ABC-IGNACIO CAMACHO
Cataluña es un limbo político. Tiene un presidente títere, un Parlamento inerte y un sistema institucional destruido
EL discurso separatista ha sufrido en un año un visible retroceso, pasando de declarar la independencia a reclamar la libertad y/o el indulto de sus líderes presos. No sería mal balance si no estuviesen por medio dos matices concretos imprescindibles para situar la cuestión en sus justos términos. El primero y más significativo es que el actual presidente se apoyó en los golpistas para acceder al Gobierno. El segundo es que, a consecuencia de este hecho, la única institución del Estado de Derecho que permanece en el sitio correcto es la Justicia y, de forma más precisa, el Tribunal Supremo. No sin esfuerzo habida cuenta de que, a tenor de las declaraciones reiteradas por ciertos ministros, la instrucción de la causa contra el Proceso parece estorbar al Gabinete en su política de apaciguamiento, que va bastante más allá de la distensión para adentrarse en el territorio del compadreo.

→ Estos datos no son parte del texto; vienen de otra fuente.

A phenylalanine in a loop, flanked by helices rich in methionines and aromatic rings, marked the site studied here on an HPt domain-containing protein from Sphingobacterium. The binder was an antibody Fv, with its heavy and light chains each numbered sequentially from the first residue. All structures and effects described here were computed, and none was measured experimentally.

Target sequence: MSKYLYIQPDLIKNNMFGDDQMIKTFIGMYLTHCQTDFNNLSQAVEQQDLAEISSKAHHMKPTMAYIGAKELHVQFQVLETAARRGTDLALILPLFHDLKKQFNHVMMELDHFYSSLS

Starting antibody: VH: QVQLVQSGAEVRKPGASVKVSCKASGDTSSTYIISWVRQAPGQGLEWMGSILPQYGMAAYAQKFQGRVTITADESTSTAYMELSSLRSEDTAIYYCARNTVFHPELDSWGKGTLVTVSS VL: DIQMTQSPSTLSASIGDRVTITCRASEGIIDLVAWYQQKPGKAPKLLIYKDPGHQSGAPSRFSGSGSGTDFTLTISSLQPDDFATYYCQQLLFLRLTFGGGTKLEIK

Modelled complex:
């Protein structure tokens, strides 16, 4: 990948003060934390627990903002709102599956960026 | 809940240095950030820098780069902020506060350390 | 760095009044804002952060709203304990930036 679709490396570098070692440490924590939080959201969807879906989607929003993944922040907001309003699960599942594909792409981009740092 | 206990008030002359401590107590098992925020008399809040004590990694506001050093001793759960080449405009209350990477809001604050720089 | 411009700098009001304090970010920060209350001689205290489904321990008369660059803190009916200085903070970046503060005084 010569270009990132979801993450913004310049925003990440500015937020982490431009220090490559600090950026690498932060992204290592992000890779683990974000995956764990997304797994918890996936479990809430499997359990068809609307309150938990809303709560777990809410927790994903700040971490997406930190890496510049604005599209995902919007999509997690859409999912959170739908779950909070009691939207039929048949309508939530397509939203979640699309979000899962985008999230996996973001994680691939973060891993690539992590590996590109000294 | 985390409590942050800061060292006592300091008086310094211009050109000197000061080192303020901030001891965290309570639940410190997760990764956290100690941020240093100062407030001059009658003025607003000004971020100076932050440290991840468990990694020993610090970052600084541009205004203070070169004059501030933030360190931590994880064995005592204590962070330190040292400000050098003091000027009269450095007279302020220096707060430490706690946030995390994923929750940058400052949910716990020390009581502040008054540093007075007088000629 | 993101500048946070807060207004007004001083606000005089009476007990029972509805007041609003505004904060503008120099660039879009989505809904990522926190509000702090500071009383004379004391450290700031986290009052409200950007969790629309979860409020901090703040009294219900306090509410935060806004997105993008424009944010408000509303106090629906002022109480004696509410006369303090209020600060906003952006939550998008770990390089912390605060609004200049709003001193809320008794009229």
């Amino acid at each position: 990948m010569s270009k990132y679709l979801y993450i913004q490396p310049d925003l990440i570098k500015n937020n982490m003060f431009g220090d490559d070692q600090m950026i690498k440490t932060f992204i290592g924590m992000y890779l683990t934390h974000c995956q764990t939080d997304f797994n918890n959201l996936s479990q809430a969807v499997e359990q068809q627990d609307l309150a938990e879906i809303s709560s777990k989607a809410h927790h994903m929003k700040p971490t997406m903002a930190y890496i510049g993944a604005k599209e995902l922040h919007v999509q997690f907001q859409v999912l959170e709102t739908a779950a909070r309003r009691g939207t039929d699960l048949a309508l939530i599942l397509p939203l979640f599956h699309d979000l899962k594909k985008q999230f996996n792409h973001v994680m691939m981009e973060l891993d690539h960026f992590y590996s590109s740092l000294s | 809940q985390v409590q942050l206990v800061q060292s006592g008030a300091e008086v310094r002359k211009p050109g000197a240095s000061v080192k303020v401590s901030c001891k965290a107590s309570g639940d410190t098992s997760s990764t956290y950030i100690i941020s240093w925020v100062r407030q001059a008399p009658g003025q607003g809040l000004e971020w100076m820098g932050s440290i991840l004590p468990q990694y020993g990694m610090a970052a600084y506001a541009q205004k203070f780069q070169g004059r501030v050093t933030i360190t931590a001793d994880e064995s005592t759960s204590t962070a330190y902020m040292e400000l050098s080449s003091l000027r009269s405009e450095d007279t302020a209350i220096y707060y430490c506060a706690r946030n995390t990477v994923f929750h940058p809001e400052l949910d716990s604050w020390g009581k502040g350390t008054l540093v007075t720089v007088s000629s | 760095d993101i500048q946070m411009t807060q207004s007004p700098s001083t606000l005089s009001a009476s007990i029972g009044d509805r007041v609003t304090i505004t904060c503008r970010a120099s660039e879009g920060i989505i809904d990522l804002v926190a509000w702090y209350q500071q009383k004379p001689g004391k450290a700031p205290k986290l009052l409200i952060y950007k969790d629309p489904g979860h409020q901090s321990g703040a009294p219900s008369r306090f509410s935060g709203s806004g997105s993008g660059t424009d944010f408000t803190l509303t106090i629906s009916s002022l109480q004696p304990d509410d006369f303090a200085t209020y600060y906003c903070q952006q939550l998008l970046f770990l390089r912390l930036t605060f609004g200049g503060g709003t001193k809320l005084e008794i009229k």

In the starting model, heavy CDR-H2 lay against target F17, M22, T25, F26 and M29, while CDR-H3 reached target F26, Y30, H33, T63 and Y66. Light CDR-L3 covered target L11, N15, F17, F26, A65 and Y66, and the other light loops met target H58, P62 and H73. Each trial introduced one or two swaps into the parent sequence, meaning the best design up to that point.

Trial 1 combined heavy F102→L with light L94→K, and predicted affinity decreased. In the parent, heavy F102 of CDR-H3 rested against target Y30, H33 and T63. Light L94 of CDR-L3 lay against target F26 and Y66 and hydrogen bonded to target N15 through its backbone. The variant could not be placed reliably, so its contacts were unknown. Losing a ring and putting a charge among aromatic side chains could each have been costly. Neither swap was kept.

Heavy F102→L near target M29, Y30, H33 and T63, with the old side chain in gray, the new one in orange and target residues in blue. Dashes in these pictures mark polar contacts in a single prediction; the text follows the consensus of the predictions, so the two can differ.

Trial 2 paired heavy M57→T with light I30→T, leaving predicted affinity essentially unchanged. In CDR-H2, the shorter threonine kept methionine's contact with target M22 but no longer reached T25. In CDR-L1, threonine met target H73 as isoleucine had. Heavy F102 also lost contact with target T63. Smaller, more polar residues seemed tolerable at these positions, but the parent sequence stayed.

Por eso, cuando el portavoz del PSOE califica de «asumibles» los actos de sabotaje y violencia perpetrados por las brigadas que el independentismo utiliza como milicia de choque callejera, está confundiendo sumisión con templanza e impunidad con transigencia. Los radicales, a los que Torra jalea pidiéndoles que «aprieten» con más fuerza, son conscientes de que su guerrilla urbana goza de dispensa para apoderarse del espacio público sin que nadie los entorpezca. La autoridad autonómica les otorga campo libre para camuflar su mala conciencia por el fracaso de la revuelta y la nacional mira para otro lado temerosa de meterse en problemas. Y en cada ejercicio de intimidación o de chulería con que el nacionalismo lo pone a prueba, el Gobierno de Sánchez responde con la desacomplejada exhibición de sus amplias tragaderas. Las de quien sabe que su cargo depende en última instancia de la condescendencia aleatoria del fugado de Bruselas. Ésa es la cruda realidad, a duras penas disimulada en el celofán de supuestas estrategias.
En este momento, Cataluña es un limbo político. Tiene un presidente títere de un prófugo, un Parlamento inerte y un sistema institucional destruido, cuya única actividad relevante consiste en decorar el paisaje con lazos amarillos. El régimen autonómico no funciona y la clase dirigente, rehén de un grupo de exaltados levantiscos, vive instalada en la soflama de un monólogo propagandístico. Por simple dejación de responsabilidades cabría volver a invocar el artículo 155, aunque sólo fuese para administrar una comunidad atascada en la catalepsia del soberanismo. Pero este presidente no lo puede hacer sin lesionarse a sí mismo porque su propia estabilidad depende del apoyo de los causantes del conflicto. Así, la legislatura española está también atrapada en el bucle de un doble laberinto: el de unos sediciosos que no encuentran salida a su desvarío y el de un poder ejecutivo sostenido en precario por no se sabe qué clase de compromisos.